Cleaned excel file -
![image](https://github.com/NiNja-09/BankCard-Analytics---Credit-Debit-Card-Usage-Monitoring/assets/60342946/61258103-828d-4605-9400-e58bcec954c1)

3. Data Consolidation:

After cleaning and structuring the data from multiple files, the individual files were consolidated into a single file. An extra column was added to indicate the respective month and year for each data entry, enhancing the dataset's interpretability and facilitating temporal analysis.

Skills Used: Excel, data consolidation.

4. Data Visualization and Dashboard Creation in Tableau:

The consolidated dataset was then imported into Tableau for advanced data visualization. The Tableau platform enabled the creation of interactive dashboards that showcased various dimensions of credit and debit card usage. Different visualizations were designed to represent metrics such as the number of cards issued, transaction volumes, spending, spend per card, average transaction size, and market share based on different factors.

Skills Used: Tableau, data visualization, dashboard creation.

![image](https://github.com/NiNja-09/BankCard-Analytics---Credit-Debit-Card-Usage-Monitoring/assets/60342946/e16d487b-b066-48f5-b1ab-79acf30d566c)

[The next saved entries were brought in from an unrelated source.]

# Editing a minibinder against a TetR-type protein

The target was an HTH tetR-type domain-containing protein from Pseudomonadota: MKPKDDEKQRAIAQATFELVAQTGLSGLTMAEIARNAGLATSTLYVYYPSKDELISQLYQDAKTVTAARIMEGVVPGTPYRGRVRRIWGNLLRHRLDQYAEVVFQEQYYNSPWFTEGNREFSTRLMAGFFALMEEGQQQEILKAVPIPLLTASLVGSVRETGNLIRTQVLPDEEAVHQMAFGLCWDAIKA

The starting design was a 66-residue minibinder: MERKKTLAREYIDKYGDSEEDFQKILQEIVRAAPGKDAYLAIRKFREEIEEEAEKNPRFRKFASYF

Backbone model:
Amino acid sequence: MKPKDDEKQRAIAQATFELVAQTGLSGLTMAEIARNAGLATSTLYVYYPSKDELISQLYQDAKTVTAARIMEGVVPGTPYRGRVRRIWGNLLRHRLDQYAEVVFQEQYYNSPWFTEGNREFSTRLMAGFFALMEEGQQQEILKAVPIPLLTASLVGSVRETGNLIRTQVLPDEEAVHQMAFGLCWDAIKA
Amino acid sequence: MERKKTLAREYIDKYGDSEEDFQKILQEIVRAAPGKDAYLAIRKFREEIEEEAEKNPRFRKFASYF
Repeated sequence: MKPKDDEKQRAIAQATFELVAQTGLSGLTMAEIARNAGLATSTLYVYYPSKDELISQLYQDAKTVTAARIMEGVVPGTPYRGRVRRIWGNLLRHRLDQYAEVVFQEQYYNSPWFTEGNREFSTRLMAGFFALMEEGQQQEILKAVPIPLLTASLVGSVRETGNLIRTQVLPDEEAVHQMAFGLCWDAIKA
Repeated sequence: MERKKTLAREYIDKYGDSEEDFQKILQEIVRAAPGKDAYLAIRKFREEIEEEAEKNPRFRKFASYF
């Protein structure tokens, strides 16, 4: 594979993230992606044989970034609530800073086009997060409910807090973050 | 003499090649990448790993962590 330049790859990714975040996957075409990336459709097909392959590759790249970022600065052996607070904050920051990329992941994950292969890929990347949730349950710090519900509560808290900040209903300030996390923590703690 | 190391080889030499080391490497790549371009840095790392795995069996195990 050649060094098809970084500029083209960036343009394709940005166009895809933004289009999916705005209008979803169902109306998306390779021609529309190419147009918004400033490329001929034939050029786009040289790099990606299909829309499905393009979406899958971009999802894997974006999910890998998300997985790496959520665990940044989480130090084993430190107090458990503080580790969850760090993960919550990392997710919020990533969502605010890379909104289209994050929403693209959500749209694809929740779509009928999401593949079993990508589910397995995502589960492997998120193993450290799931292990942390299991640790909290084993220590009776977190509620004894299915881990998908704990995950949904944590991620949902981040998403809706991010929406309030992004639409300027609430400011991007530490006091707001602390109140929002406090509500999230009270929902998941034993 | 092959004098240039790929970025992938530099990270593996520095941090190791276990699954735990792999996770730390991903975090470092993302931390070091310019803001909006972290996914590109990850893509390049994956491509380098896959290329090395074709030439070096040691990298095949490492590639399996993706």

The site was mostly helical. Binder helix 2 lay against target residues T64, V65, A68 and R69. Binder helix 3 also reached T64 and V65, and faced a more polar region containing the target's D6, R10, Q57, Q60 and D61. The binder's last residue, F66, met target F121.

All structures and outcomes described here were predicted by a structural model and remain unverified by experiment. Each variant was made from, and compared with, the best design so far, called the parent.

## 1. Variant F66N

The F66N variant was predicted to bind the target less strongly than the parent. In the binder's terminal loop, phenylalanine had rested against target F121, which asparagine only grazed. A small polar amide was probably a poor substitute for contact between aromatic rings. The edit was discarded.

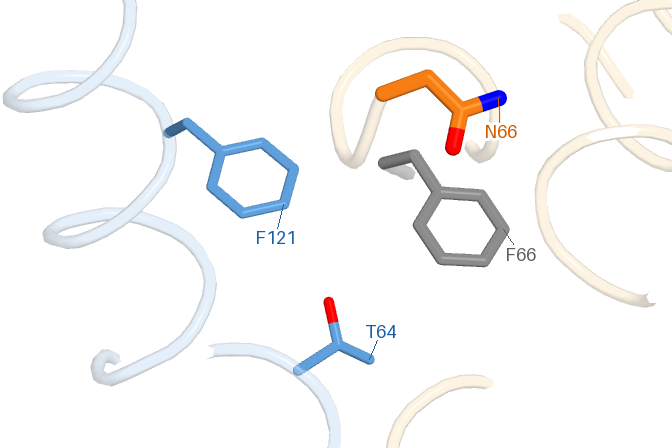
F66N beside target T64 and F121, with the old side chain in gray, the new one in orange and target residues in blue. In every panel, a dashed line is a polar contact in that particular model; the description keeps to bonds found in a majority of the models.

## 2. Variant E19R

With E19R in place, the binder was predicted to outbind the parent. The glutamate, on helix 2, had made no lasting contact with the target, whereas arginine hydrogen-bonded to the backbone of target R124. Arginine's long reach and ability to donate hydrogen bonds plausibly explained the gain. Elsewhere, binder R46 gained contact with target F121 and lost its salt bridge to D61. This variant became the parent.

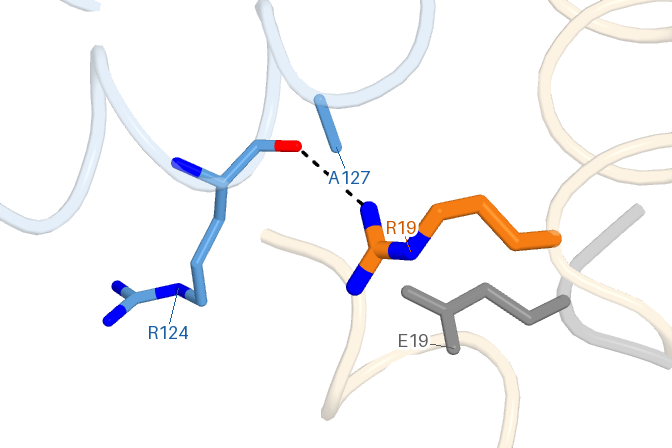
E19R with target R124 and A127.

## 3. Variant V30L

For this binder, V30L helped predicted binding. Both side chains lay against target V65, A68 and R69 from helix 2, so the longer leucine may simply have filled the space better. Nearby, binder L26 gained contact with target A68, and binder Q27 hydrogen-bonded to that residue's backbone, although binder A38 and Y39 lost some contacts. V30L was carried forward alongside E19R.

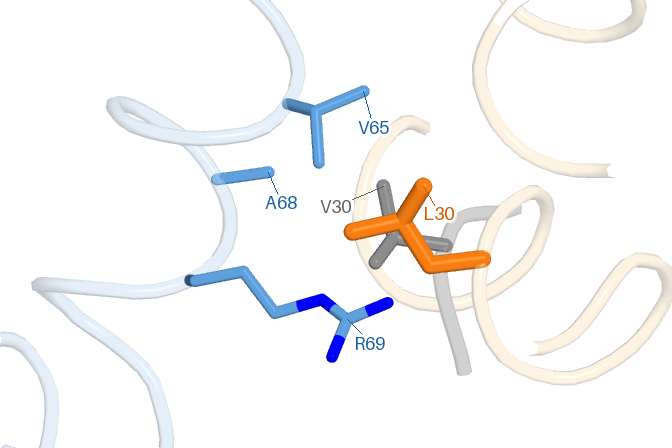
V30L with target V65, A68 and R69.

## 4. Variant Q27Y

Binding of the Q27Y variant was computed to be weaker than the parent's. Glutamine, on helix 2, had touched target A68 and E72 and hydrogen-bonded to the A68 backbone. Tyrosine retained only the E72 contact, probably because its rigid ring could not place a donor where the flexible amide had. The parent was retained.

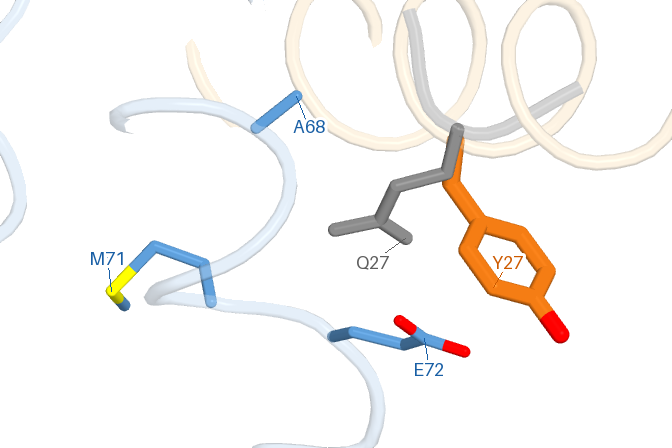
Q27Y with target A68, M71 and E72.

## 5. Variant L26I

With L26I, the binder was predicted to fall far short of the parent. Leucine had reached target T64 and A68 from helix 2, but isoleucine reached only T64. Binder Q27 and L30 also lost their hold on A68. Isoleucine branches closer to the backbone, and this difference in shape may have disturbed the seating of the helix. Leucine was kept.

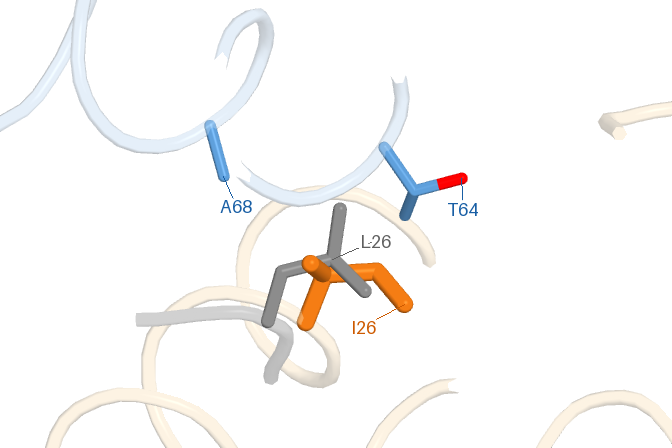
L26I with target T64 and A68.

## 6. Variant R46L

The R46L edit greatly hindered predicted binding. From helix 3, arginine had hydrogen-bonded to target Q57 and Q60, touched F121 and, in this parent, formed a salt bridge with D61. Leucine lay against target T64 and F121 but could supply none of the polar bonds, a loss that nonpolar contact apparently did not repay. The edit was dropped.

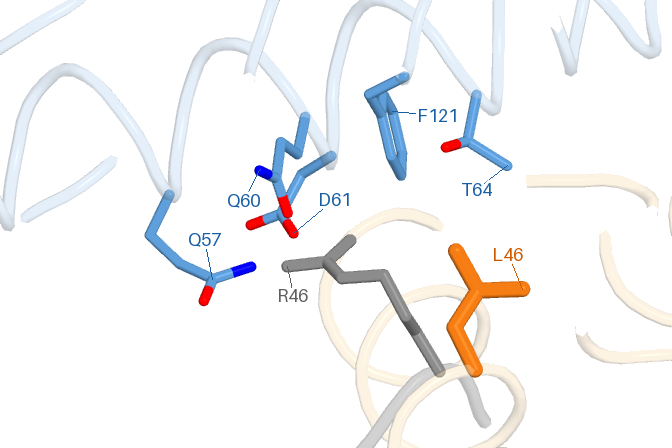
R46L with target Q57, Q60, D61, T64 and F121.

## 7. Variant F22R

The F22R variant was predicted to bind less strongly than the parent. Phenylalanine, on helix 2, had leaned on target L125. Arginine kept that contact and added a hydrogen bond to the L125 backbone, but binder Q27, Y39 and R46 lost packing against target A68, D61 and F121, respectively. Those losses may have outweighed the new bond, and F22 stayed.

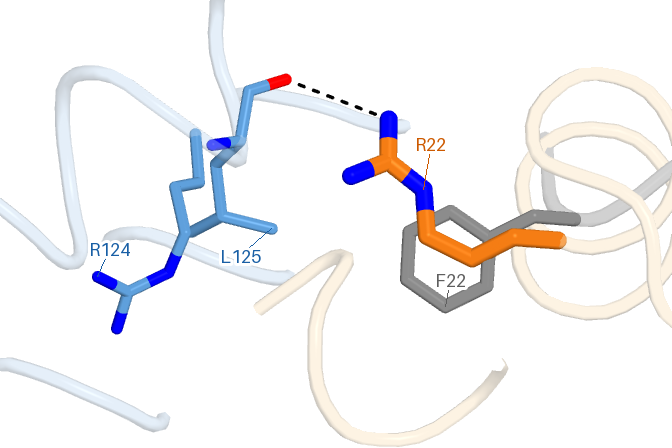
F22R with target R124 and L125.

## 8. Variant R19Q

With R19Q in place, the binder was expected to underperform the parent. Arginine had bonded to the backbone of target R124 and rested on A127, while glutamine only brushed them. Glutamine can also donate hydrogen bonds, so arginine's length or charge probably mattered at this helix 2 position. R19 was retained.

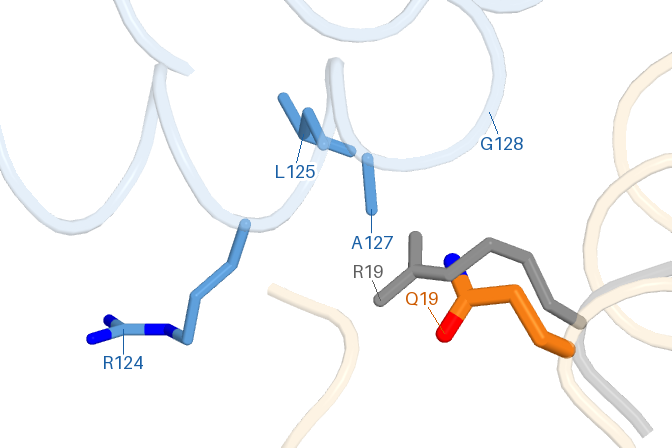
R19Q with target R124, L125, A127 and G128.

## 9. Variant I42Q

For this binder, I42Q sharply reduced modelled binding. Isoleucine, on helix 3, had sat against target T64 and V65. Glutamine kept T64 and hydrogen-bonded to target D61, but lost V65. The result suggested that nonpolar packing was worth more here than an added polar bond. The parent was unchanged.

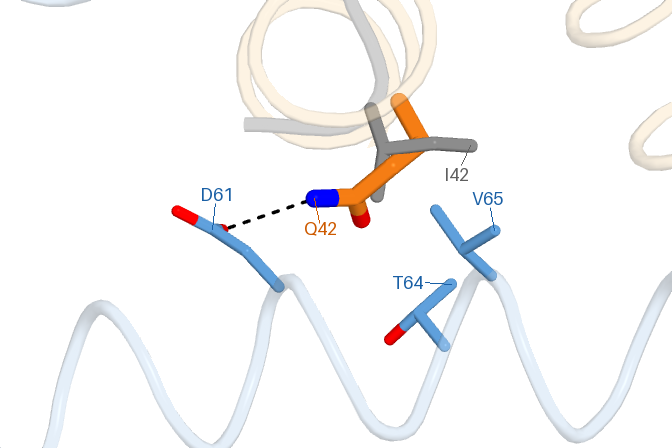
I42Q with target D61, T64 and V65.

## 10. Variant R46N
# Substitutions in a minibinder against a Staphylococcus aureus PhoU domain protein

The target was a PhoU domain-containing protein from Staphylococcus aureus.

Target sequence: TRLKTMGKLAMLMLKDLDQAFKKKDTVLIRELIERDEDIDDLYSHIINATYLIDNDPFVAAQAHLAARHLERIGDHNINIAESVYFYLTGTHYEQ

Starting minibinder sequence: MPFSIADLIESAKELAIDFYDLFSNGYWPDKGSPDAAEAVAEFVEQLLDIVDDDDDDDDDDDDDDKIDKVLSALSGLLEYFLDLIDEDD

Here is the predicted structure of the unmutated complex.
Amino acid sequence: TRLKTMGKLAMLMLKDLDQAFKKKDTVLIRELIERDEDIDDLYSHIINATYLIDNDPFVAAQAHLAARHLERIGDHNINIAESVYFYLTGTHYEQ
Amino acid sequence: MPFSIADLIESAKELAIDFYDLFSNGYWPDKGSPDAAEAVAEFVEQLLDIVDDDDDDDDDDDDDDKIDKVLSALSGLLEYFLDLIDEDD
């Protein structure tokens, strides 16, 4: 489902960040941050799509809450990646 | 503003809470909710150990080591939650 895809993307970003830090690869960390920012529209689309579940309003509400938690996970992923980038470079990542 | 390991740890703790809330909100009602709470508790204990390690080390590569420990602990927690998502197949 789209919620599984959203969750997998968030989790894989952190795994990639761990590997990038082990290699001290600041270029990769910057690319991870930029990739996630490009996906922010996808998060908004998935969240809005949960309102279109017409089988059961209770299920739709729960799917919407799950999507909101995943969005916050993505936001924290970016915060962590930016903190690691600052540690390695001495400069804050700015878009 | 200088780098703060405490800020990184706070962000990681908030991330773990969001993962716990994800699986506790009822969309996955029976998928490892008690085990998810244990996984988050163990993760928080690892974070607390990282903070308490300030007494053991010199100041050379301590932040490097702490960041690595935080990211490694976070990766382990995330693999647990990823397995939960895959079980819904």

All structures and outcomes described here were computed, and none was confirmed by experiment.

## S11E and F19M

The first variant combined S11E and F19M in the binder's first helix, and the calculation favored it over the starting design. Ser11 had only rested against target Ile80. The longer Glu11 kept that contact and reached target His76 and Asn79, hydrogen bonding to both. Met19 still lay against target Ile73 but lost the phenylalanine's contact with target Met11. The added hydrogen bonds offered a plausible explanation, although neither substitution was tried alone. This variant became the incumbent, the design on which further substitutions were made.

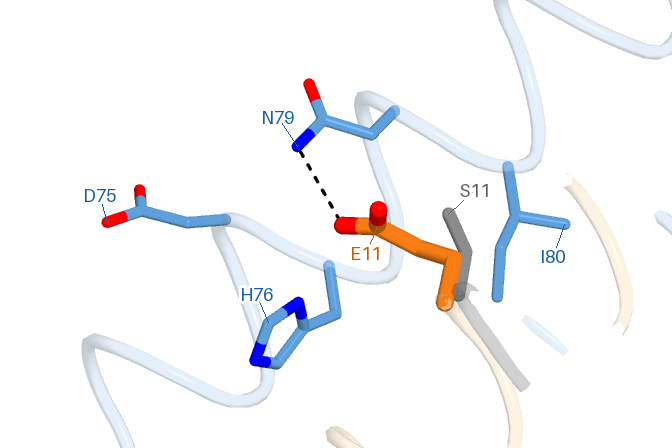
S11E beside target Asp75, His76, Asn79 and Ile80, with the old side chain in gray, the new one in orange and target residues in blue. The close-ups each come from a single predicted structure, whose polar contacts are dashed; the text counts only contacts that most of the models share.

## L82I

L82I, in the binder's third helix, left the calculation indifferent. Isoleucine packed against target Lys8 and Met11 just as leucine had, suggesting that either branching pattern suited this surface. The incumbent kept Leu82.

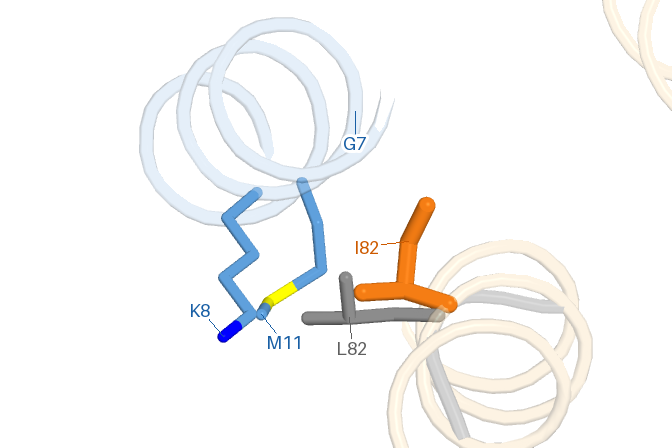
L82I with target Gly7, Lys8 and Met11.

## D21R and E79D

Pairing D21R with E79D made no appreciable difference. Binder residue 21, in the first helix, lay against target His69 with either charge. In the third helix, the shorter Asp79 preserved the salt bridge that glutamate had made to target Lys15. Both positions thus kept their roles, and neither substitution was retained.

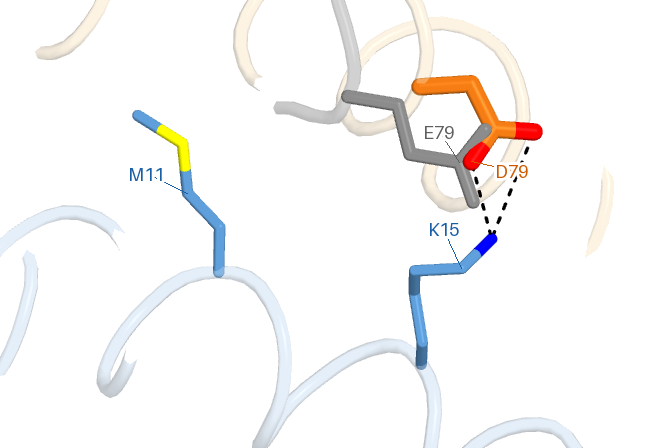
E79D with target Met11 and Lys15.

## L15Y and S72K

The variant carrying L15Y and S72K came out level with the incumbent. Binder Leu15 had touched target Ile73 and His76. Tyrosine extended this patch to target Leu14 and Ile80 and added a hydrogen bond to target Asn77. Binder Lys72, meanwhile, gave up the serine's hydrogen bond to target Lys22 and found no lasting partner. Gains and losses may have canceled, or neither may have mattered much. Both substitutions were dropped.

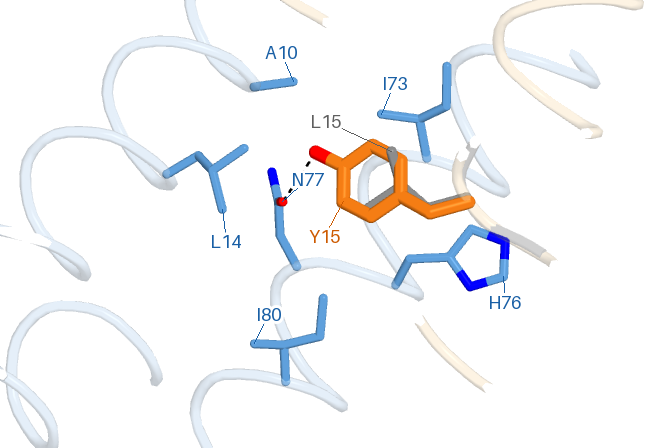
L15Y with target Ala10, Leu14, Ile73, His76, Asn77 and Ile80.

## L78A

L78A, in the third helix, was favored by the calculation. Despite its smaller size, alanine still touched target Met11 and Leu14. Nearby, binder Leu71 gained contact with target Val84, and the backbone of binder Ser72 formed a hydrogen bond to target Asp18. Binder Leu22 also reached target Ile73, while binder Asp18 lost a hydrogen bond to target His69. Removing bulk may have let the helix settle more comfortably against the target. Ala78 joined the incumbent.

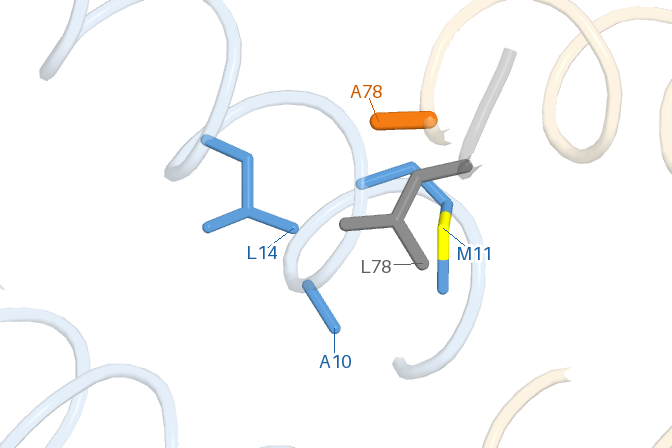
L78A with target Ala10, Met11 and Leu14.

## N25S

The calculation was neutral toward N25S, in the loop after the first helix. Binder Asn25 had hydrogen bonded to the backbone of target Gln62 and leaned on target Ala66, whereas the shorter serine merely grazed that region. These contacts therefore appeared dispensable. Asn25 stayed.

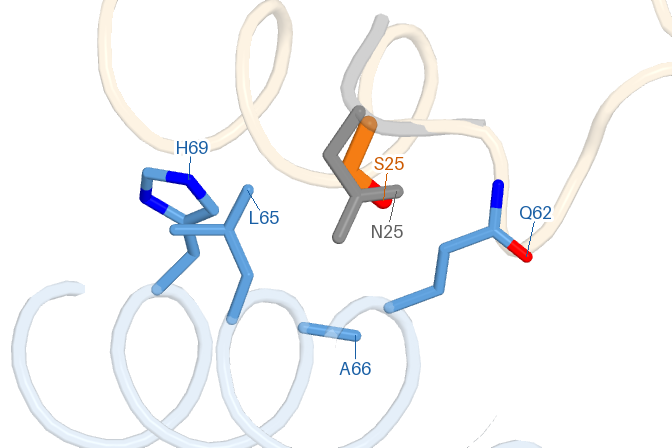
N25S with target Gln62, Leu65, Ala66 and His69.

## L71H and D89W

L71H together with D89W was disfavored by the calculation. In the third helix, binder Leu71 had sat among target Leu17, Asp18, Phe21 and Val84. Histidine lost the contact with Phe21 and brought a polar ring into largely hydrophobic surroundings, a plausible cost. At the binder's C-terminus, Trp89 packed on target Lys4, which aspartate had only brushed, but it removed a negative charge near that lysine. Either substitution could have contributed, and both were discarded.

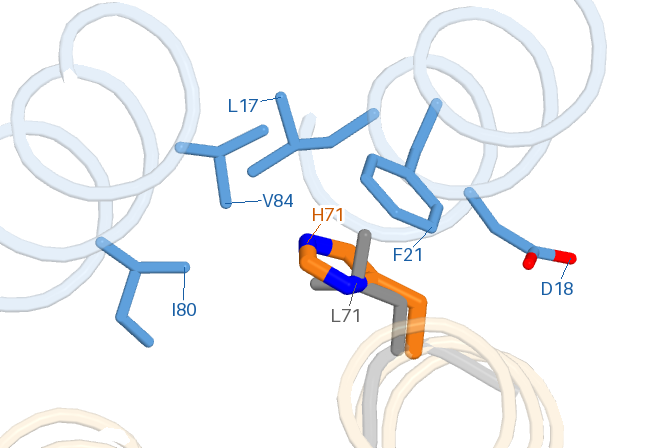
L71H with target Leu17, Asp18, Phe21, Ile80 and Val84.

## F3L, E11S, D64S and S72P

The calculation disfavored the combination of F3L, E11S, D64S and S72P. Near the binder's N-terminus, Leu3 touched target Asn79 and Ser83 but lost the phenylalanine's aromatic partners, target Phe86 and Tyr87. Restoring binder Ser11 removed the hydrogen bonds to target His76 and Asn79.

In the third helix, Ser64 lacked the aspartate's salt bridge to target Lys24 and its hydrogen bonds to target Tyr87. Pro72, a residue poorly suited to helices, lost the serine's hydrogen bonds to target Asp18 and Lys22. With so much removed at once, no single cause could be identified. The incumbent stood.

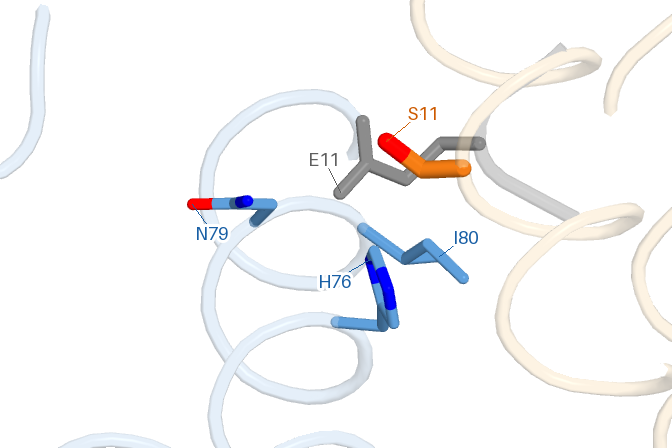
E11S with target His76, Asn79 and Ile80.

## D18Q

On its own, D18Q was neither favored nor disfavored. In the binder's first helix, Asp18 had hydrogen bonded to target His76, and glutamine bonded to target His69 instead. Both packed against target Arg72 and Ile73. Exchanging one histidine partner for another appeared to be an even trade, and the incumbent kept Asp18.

Tableau Public Dashboard Link - https://public.tableau.com/app/profile/ninad.patil/viz/Tableau-CardUsageMonitoringDashboard/Dashboard1

# Insights:

Total Usage Insights:

-Total transactions: 4,976 million
-Total cards issued: 9,508 million
-Total market share: ₹18,309.26 billion

Bank Type Insights:

-Foreign banks account for 5.12% of market share.
-Public sector banks hold a market share of 29.88%.
-Private sector banks dominate with a market share of 65.00%.

Card Usage Trends:

-The number of debit cards issued declined from September 2022 to June 2023, while credit card numbers increased during the same period.
-The top three banks in terms of total spend vs. total transactions are State Bank of India, Axis Bank, and Kotak Mahindra Bank.

Month-wise Analysis:

-Total spending for credit cards was highest in May 2023.
-The total number of credit/debit cards issued peaked in June 2023.
-The number of debit cards issued exceeded credit cards.

# Conclusion:
The "BankCard Analytics - Credit & Debit Card Usage Monitoring" project demonstrates the power of data analysis in understanding financial trends. By employing web scraping, data cleaning, consolidation, and visualization techniques, we successfully gained insights into credit and debit card usage across different banks and bank types. The interactive Tableau dashboard provides a user-friendly platform to explore the trends and patterns in card usage, enabling better decision-making for stakeholders in the finance industry. This project showcases skills in data handling, visualization, and analysis that are essential for effective data-driven decision-making.